── EXERCISE INPUT ──
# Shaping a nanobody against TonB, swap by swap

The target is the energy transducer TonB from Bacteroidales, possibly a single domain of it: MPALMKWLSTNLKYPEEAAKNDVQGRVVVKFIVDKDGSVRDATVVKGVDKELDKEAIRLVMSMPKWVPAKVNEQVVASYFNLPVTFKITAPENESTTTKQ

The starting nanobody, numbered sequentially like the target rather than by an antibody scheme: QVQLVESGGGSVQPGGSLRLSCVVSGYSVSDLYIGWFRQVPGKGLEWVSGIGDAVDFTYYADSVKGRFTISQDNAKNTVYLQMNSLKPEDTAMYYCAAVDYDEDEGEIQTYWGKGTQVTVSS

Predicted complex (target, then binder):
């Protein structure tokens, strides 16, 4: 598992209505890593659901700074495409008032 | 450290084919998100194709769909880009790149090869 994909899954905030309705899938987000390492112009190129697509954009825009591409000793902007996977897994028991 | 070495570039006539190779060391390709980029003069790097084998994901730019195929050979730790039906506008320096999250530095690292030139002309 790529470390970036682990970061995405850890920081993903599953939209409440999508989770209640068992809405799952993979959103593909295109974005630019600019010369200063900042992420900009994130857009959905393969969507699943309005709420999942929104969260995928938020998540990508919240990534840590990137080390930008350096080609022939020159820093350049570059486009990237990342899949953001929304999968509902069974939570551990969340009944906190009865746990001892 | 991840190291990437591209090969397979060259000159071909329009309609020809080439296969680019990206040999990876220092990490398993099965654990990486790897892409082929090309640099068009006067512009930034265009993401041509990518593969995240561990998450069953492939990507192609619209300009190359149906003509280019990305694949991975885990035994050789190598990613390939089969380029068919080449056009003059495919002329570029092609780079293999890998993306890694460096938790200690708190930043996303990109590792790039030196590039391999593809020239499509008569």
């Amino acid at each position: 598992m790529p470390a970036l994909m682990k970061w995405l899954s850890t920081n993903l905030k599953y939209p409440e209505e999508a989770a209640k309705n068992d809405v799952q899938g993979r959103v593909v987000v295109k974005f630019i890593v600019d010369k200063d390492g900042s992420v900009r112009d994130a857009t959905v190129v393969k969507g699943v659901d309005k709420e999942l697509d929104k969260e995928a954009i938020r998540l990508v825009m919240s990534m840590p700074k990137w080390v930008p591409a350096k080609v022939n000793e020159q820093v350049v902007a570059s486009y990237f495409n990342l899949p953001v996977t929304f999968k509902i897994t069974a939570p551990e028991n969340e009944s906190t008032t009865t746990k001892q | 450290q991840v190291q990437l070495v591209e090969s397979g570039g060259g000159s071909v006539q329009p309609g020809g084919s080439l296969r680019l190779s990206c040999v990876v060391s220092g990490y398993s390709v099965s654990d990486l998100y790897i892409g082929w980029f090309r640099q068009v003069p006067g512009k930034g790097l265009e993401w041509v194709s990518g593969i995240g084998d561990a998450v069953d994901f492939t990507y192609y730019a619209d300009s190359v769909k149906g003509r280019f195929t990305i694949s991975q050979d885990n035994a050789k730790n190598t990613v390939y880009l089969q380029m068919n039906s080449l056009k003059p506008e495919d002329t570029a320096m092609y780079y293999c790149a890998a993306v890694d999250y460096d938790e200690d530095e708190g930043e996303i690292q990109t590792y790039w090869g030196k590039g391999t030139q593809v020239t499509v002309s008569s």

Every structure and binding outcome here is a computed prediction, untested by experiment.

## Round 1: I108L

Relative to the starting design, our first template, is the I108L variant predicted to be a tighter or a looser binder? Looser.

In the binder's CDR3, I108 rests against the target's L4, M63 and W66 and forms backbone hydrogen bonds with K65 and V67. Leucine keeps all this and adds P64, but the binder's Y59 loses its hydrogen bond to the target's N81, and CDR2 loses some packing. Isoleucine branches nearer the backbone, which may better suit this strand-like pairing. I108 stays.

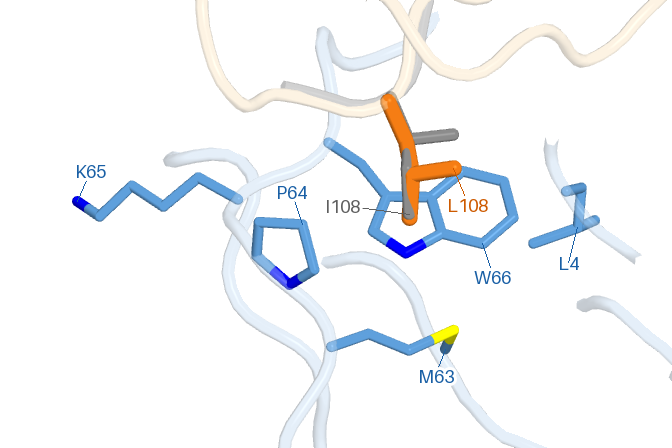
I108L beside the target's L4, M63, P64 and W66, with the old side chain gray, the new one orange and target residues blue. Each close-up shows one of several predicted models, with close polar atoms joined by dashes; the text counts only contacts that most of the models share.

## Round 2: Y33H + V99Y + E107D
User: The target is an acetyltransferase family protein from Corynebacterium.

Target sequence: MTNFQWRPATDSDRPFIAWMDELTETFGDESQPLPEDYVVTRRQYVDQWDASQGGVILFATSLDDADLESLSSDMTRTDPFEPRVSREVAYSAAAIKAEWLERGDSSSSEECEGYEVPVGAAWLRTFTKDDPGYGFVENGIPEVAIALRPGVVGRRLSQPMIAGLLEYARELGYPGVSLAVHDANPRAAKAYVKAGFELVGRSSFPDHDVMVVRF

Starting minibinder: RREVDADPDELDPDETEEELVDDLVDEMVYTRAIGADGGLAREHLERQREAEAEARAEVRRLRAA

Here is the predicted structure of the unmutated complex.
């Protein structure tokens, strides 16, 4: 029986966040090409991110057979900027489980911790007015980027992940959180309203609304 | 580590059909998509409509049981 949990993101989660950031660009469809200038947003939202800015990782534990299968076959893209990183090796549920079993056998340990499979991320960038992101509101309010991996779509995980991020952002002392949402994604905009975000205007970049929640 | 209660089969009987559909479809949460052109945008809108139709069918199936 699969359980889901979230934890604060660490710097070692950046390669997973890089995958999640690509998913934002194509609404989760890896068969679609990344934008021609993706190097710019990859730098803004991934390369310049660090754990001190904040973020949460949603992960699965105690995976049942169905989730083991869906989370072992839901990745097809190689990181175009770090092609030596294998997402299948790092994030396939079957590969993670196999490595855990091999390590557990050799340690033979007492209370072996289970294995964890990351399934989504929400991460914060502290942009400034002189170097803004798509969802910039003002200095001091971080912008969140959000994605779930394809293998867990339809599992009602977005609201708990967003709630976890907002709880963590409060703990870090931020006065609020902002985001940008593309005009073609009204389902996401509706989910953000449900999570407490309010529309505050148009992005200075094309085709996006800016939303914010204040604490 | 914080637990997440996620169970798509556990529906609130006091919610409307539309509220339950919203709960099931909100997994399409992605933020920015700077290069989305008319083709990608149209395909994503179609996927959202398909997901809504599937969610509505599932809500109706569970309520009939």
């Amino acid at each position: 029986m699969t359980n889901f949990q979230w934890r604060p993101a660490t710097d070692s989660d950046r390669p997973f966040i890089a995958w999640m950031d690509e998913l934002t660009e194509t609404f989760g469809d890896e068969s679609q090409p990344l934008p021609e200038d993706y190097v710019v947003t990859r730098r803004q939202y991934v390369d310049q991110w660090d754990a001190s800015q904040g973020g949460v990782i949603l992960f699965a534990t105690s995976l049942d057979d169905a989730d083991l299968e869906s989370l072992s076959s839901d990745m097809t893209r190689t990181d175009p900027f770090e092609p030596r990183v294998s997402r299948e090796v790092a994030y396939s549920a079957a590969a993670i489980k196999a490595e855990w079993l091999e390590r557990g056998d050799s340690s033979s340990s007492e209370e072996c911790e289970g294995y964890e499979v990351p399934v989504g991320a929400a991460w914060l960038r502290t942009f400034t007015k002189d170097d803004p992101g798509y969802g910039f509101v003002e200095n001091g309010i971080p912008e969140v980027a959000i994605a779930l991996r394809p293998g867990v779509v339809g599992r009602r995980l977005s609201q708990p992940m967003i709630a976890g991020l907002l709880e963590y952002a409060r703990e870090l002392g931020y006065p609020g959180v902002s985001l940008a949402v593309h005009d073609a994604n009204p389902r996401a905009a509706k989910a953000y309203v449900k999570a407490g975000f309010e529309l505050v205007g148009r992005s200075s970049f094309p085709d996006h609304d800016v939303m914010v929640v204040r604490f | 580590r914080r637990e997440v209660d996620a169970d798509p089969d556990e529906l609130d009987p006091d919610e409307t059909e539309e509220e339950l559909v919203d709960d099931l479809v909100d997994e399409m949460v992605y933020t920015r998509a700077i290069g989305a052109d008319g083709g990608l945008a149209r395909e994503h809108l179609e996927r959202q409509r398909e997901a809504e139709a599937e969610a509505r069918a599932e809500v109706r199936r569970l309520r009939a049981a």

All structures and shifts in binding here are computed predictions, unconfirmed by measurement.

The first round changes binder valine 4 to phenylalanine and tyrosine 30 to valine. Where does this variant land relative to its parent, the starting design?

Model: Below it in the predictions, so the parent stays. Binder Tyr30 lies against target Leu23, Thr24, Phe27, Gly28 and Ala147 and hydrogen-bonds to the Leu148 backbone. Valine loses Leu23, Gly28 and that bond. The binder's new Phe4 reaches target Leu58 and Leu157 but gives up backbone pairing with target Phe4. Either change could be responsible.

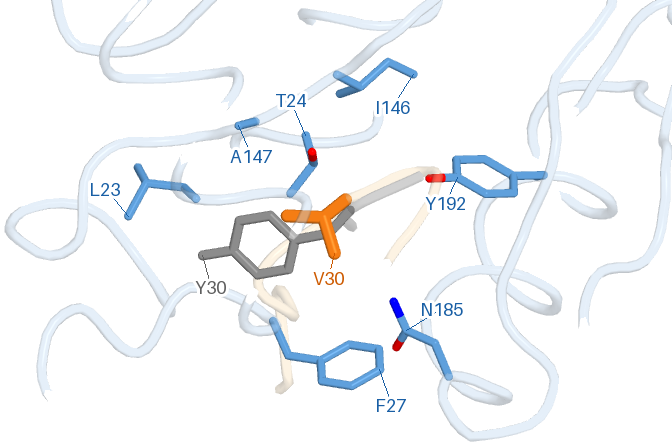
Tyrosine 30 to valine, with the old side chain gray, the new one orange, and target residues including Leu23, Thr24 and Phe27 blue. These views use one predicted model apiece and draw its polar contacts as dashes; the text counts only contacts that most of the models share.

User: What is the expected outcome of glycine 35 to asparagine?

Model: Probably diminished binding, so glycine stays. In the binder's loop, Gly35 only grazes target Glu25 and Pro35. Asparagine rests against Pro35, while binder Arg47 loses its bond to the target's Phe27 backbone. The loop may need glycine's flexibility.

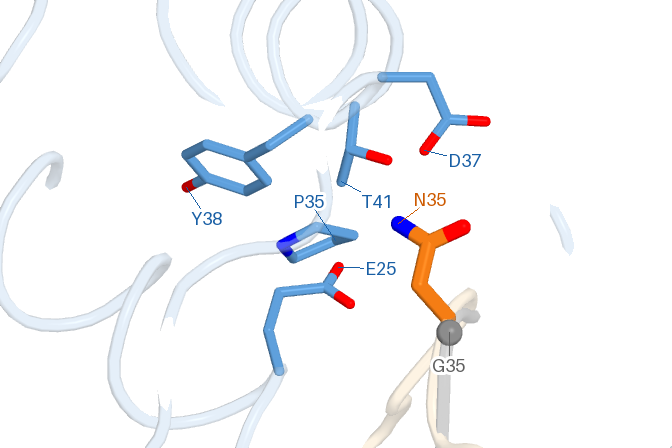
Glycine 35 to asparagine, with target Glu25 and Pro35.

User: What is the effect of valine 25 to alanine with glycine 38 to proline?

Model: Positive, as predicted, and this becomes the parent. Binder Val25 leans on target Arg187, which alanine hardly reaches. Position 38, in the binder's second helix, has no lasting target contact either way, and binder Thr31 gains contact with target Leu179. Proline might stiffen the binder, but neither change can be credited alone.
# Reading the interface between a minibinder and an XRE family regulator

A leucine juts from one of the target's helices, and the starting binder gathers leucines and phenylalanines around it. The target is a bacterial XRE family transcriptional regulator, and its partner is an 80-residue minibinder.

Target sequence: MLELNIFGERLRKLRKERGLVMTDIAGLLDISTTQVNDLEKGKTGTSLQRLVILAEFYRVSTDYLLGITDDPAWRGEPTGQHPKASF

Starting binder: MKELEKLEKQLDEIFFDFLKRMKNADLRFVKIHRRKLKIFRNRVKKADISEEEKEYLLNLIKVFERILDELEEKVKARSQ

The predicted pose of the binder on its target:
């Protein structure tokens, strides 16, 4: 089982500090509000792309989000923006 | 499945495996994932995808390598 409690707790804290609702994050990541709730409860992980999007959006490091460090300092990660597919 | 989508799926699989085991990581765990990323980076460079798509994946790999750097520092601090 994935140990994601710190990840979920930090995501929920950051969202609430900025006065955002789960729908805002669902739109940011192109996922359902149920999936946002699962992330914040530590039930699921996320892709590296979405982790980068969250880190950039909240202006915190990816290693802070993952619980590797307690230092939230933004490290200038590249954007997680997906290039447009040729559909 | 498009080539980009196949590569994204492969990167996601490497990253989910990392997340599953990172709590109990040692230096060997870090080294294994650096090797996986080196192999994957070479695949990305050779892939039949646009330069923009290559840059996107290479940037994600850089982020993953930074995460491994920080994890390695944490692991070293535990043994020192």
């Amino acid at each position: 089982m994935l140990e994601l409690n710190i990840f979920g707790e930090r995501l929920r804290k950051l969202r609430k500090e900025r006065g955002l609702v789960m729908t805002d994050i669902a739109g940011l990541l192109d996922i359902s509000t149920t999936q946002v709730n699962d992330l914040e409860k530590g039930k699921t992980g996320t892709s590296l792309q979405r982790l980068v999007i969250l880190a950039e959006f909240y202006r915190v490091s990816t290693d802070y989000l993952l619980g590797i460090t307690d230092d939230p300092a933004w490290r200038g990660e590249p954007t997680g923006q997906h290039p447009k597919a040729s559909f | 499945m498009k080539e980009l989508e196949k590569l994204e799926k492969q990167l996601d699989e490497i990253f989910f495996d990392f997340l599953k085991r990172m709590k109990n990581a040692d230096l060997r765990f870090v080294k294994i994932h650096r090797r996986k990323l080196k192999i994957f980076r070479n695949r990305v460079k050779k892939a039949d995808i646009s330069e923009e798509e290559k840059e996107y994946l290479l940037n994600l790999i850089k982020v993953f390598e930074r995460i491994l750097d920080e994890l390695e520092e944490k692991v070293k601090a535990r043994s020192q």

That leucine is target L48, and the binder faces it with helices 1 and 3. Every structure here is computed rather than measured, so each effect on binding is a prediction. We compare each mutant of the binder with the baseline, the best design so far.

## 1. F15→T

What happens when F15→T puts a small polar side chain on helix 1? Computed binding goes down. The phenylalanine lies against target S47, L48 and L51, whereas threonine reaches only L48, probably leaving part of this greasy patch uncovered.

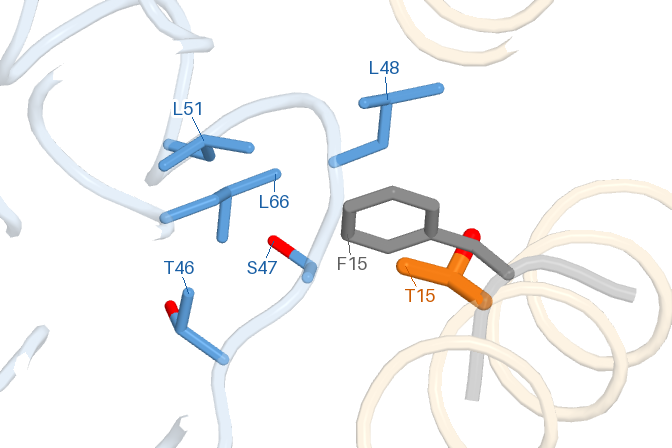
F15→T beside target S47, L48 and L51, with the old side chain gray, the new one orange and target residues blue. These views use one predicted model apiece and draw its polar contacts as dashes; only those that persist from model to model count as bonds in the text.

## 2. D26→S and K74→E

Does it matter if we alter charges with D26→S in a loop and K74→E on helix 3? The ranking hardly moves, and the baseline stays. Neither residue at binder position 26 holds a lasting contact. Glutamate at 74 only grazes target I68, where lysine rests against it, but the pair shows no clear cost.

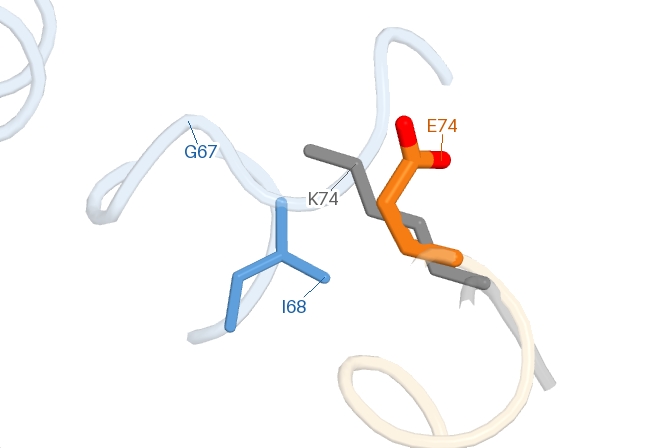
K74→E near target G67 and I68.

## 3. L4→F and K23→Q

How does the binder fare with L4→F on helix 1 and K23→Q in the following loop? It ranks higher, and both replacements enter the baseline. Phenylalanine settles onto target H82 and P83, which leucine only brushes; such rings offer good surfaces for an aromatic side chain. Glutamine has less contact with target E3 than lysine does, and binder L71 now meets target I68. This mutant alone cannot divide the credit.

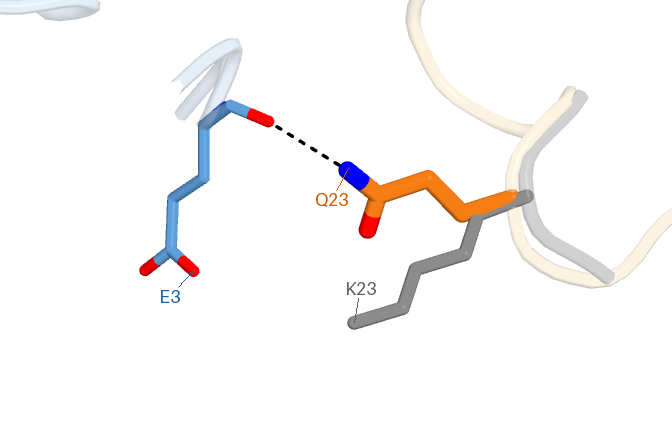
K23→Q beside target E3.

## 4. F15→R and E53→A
───
[YOUR TASK] Here the job is to copy the listing above word for word, starting at the line with "Model: Below it" and ending at the line with "# Reading the", and to leave out the pictures.

[ANSWER SECTION]
Model: Below it in the predictions, so the parent stays. Binder Tyr30 lies against target Leu23, Thr24, Phe27, Gly28 and Ala147 and hydrogen-bonds to the Leu148 backbone. Valine loses Leu23, Gly28 and that bond. The binder's new Phe4 reaches target Leu58 and Leu157 but gives up backbone pairing with target Phe4. Either change could be responsible.

Tyrosine 30 to valine, with the old side chain gray, the new one orange, and target residues including Leu23, Thr24 and Phe27 blue. These views use one predicted model apiece and draw its polar contacts as dashes; the text counts only contacts that most of the models share.

User: What is the expected outcome of glycine 35 to asparagine?

Model: Probably diminished binding, so glycine stays. In the binder's loop, Gly35 only grazes target Glu25 and Pro35. Asparagine rests against Pro35, while binder Arg47 loses its bond to the target's Phe27 backbone. The loop may need glycine's flexibility.

Glycine 35 to asparagine, with target Glu25 and Pro35.

User: What is the effect of valine 25 to alanine with glycine 38 to proline?

Model: Positive, as predicted, and this becomes the parent. Binder Val25 leans on target Arg187, which alanine hardly reaches. Position 38, in the binder's second helix, has no lasting target contact either way, and binder Thr31 gains contact with target Leu179. Proline might stiffen the binder, but neither change can be credited alone.
# Reading the interface between a minibinder and an XRE family regulator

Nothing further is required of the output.